Keywords: BMI, drug levels, hormonal contraception, continuous-dosing
Introduction
Obesity impacts the pharmacokinetic (PK) parameters of contraceptive steroids; specifically, half-life, clearance, area under the curve, and time to achieve steady-state [1, 2]. These PK indices are considered critical indicators of drug therapeutic performance [3]. Whether the observed alterations in PK parameters observed in obese women translate into clinical evidence of failure (i.e. pregnancy) is controversial, but observed PK changes are concerning and may magnify the effects of poor pill compliance in this population [4]. Although it is tempting to simply recommend alternative forms of birth control to bypass both PK and compliance issues, oral contraceptives (OC) remain the most popular form of contraception [5] and a woman’s individual preference influences her compliance and continuation with any method [6]. Moreover, since obese women have been largely excluded from premarketing evaluations of the newest low dose formulations of OCs, we have insufficient information available to assess efficacy in this population.
Strategies to normalize PK parameters should improve effectiveness whether the mechanism of failure is altered drug metabolism or poor compliance.
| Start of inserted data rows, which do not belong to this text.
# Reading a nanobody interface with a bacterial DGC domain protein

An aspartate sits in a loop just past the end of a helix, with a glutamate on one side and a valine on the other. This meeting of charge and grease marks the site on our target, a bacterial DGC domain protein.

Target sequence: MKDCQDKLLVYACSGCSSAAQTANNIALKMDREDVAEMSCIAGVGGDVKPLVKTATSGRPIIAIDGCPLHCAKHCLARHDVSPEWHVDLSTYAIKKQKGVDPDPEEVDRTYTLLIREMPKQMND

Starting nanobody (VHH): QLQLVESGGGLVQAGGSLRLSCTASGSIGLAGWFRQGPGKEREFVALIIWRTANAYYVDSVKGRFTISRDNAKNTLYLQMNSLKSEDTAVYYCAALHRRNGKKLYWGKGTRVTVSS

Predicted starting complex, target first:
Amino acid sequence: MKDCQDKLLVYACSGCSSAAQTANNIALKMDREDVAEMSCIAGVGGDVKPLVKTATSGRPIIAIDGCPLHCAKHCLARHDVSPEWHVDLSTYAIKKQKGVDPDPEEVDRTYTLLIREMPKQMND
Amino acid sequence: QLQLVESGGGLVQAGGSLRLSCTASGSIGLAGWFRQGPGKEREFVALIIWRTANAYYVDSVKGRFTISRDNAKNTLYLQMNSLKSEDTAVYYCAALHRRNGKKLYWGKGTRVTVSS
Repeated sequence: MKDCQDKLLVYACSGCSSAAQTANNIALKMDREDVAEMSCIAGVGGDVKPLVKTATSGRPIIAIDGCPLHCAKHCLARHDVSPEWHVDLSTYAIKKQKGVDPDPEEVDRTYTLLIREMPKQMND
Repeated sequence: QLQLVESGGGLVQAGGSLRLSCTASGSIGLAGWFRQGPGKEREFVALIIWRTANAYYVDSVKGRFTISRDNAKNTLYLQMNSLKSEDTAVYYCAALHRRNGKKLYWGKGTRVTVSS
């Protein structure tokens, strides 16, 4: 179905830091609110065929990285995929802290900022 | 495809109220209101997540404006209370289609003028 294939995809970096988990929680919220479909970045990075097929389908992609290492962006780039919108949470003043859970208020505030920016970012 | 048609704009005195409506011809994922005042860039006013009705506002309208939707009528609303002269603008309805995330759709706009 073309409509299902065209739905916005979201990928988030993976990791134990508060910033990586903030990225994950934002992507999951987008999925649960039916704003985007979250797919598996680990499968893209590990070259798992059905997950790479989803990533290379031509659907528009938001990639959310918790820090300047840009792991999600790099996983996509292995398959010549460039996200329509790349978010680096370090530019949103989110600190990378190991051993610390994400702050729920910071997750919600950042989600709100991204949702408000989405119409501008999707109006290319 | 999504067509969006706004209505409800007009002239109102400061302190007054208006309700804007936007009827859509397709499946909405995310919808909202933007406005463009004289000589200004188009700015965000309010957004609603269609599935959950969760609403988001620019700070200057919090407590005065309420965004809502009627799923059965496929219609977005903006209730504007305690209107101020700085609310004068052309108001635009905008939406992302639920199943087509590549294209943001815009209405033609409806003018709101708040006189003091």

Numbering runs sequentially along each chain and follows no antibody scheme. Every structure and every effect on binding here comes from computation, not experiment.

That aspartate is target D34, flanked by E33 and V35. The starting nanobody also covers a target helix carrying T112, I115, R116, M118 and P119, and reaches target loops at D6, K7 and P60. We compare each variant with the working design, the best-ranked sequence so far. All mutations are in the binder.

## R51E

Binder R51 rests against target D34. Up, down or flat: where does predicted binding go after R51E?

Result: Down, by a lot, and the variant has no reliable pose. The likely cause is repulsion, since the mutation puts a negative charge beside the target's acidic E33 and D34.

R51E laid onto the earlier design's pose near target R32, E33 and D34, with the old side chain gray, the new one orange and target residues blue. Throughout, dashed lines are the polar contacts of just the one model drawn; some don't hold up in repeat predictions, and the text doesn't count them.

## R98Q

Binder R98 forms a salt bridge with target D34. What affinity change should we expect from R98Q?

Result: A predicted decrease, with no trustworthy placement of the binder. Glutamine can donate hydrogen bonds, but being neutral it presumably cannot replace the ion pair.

We have shown that the most likely ‘window for failure’ for obese OC users is with pill initiation or following the 7-day hormone-free interval due to a delay in achieving steady-state because of changes in contraceptive steroid clearance and not volume of distribution [1]. Following a 7-day hormone-free interval, women of normal BMI achieve a steady-state level of levonorgestrel within 5 days whereas obese women take twice as long [1]. We hypothesized that two readily available strategies: eliminating the hormone-free interval (continuous cycling) or using a higher dose pill cyclically (increased dose) might have the potential to counteract this obesity-related change in OC PK. This study was designed to determine if increasing the hormone dose or eliminating the hormone-free interval resolves the impact of obesity on PK and improves end-organ suppression.
Materials and Methods
A prospective randomized study was conducted at Oregon Health & Science University (OHSU) in Portland, Oregon from January 2010 to June 2011. The OHSU Institutional Review Board and OHSU Clinical & Translational Research Institute (OCTRI) approved the study protocol and all subjects underwent informed written consent.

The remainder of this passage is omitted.